INFORMATION PROVIDED below:

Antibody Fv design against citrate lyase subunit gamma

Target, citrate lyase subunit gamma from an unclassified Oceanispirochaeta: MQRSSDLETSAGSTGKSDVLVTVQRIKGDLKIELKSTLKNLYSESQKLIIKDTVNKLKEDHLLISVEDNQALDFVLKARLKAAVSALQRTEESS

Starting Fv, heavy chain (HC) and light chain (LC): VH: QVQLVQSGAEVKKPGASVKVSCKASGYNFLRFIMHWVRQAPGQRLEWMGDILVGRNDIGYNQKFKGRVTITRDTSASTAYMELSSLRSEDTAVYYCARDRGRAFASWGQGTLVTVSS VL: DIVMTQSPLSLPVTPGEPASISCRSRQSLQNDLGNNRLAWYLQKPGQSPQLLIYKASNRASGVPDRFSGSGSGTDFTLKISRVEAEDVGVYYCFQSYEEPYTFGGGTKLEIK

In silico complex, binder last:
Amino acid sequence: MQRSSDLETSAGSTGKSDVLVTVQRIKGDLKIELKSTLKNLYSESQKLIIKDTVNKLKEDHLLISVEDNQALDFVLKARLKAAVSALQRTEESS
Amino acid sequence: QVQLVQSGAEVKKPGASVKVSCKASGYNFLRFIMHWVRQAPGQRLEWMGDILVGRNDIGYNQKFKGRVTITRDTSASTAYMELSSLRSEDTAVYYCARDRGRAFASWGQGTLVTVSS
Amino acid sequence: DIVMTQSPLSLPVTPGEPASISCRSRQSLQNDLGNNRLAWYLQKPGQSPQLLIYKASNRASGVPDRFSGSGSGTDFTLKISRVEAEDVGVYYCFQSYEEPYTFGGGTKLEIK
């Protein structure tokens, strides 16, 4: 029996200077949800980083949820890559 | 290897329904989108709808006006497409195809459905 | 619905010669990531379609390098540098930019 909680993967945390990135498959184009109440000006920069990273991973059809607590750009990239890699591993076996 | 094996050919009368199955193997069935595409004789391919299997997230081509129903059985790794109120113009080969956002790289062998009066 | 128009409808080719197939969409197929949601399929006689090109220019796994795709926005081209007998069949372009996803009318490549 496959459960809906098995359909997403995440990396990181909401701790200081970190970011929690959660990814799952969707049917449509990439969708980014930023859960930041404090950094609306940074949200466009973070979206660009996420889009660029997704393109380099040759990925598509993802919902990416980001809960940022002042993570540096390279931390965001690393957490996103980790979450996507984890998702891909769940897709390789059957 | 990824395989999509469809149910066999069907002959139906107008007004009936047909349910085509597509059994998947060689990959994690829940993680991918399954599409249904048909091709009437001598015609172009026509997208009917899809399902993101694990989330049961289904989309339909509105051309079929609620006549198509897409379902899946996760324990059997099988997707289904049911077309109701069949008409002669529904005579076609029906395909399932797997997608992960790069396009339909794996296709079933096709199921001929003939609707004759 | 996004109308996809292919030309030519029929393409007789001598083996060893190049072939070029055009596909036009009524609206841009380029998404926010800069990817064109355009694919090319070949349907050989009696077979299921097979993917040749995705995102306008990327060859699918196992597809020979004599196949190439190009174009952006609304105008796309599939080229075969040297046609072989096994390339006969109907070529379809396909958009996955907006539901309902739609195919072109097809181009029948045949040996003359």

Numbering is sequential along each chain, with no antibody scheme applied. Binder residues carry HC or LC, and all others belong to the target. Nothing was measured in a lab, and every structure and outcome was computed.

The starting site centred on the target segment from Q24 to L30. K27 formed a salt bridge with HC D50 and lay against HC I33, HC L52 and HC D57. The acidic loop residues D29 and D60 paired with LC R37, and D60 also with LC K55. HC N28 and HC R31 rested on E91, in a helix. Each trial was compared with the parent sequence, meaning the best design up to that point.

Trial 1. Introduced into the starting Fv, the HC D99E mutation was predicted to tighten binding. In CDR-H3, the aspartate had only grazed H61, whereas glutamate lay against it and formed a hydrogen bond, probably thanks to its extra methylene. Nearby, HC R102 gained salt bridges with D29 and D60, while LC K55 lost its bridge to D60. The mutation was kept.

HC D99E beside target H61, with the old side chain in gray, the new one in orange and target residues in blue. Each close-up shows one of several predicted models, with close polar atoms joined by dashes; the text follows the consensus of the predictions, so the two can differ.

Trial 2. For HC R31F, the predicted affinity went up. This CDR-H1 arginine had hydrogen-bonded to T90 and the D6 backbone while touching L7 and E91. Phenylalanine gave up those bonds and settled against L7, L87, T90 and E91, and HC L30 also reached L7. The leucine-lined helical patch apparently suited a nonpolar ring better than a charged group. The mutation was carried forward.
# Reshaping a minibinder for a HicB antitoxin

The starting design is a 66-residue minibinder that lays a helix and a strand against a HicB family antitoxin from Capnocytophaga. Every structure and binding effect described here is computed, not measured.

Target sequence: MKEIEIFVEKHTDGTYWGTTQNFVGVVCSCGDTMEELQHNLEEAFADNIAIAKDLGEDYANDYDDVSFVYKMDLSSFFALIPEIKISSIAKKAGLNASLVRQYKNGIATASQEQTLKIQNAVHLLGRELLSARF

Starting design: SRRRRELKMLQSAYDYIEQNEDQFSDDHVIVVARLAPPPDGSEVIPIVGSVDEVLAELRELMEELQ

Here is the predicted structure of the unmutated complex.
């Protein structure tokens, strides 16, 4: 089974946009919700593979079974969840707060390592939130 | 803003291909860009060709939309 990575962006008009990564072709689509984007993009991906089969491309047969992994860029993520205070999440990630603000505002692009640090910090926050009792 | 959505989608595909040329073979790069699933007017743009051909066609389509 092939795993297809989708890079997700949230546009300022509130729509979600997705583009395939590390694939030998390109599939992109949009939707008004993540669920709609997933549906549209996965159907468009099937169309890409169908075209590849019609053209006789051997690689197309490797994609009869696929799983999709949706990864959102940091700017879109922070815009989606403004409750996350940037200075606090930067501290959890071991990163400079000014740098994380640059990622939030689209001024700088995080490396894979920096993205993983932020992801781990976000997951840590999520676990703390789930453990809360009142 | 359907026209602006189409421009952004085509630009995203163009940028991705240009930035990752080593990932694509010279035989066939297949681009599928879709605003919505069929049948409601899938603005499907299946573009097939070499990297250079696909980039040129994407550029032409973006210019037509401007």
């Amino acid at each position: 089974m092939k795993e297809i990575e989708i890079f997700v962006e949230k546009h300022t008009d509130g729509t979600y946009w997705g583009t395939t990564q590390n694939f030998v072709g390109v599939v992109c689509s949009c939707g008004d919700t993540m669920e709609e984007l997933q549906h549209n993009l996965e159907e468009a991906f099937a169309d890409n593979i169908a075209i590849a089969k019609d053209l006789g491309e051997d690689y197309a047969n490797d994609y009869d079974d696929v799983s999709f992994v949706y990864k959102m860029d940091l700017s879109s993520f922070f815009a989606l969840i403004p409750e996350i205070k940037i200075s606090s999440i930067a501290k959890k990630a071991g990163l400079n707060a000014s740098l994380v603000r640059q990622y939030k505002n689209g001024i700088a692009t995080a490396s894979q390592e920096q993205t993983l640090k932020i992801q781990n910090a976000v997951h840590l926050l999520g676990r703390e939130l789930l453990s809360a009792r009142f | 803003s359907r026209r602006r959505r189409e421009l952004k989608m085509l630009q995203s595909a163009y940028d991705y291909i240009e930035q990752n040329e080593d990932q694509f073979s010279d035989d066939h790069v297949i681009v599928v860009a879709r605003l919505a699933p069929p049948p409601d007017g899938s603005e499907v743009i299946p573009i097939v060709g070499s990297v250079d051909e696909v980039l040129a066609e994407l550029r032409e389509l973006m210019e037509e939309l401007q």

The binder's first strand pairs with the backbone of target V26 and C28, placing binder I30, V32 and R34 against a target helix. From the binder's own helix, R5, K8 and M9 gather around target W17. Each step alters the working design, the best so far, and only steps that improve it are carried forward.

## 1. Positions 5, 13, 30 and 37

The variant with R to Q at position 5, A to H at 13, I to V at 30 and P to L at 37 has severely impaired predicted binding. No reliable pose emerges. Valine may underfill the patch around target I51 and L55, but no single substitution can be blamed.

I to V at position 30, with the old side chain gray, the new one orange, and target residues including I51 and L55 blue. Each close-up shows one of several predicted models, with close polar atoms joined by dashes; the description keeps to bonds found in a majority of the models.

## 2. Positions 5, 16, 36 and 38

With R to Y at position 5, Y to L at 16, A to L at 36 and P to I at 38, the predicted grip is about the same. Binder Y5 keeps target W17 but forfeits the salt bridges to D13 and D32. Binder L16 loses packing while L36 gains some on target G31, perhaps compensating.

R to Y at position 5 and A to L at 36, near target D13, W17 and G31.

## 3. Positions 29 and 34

End of INFORMATION PROVIDED.
INFORMATION PROVIDED below:

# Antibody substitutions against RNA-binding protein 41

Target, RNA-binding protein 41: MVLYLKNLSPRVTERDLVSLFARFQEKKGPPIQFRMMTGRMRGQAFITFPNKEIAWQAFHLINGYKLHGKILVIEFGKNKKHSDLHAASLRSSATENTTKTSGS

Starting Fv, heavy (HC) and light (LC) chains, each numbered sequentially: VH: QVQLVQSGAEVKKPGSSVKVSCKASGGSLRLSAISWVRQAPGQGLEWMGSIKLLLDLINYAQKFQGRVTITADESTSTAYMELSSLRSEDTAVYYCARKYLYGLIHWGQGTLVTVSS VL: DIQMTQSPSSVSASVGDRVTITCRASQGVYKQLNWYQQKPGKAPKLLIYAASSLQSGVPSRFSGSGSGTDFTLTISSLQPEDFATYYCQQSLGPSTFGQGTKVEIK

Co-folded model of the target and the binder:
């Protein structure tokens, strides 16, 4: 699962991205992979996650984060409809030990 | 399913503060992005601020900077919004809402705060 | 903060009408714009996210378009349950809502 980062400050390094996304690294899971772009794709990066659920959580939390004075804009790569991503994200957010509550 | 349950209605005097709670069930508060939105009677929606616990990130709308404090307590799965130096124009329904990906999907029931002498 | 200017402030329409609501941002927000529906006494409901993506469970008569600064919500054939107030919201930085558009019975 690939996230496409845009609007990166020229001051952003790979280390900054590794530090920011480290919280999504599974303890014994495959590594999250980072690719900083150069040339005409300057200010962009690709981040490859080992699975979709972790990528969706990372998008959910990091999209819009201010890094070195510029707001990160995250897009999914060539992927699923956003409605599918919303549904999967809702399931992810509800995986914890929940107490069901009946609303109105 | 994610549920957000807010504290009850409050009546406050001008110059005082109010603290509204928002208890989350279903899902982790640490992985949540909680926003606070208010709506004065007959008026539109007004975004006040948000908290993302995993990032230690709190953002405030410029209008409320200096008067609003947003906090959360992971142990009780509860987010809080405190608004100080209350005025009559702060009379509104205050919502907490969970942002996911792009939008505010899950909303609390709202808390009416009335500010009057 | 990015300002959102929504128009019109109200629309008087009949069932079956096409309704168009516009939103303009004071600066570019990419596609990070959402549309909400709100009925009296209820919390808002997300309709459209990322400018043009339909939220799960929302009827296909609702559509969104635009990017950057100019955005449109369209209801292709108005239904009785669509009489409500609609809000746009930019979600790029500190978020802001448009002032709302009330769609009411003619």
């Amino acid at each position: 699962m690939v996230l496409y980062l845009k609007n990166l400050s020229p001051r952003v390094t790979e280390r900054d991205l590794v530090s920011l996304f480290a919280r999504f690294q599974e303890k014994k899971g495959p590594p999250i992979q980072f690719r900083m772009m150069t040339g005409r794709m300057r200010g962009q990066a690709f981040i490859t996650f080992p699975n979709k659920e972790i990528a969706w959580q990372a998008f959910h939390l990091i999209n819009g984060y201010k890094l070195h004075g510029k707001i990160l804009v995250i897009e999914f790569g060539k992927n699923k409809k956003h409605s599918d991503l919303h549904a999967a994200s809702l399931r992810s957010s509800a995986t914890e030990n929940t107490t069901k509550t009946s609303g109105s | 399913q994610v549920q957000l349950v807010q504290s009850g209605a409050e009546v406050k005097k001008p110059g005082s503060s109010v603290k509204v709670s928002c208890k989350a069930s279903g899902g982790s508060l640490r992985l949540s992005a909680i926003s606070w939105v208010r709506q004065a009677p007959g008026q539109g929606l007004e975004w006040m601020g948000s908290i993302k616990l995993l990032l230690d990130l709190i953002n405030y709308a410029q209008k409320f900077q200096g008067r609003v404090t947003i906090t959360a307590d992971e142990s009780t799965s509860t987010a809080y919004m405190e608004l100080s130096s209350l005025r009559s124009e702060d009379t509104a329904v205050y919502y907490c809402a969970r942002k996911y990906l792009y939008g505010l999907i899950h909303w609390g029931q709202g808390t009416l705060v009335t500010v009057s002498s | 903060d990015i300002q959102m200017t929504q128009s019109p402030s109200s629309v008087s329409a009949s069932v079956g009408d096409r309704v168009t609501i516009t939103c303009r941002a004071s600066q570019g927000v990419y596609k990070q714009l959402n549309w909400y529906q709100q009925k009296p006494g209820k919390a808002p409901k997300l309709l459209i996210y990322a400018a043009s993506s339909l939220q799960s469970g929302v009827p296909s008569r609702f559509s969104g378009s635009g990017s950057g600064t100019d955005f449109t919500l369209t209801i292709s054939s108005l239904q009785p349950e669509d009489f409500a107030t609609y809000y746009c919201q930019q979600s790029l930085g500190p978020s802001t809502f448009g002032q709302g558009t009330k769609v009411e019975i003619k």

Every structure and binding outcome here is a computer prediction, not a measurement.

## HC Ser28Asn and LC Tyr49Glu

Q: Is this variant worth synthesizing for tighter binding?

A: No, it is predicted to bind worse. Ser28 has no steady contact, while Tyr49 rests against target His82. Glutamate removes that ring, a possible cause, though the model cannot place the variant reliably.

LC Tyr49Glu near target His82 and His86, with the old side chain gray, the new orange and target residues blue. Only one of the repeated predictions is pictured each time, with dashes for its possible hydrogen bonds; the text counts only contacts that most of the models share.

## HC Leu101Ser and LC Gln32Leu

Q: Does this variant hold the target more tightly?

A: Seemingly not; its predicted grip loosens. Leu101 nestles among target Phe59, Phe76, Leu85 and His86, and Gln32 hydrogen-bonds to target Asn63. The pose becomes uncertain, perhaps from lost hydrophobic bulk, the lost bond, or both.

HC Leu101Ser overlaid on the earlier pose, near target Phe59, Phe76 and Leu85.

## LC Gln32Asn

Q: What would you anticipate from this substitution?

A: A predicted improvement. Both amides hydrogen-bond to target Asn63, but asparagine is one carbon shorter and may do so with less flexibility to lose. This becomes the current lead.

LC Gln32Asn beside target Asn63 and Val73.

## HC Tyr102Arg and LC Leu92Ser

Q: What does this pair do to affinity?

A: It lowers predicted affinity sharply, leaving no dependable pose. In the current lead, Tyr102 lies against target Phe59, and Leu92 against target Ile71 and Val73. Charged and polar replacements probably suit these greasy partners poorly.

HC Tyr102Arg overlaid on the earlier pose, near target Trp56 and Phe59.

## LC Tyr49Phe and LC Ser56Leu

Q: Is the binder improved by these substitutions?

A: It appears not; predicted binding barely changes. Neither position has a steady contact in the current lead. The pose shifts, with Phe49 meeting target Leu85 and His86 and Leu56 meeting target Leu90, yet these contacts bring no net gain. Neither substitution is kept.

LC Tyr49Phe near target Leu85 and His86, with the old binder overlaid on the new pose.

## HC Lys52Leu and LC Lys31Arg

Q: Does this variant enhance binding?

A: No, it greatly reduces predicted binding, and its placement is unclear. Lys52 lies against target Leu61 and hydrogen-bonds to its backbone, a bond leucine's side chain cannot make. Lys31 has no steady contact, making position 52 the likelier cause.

End of INFORMATION PROVIDED.

Look through the entries above. Copy out every line holding the word "patch".

Trial 2. For HC R31F, the predicted affinity went up. This CDR-H1 arginine had hydrogen-bonded to T90 and the D6 backbone while touching L7 and E91. Phenylalanine gave up those bonds and settled against L7, L87, T90 and E91, and HC L30 also reached L7. The leucine-lined helical patch apparently suited a nonpolar ring better than a charged group. The mutation was carried forward.
The variant with R to Q at position 5, A to H at 13, I to V at 30 and P to L at 37 has severely impaired predicted binding. No reliable pose emerges. Valine may underfill the patch around target I51 and L55, but no single substitution can be blamed.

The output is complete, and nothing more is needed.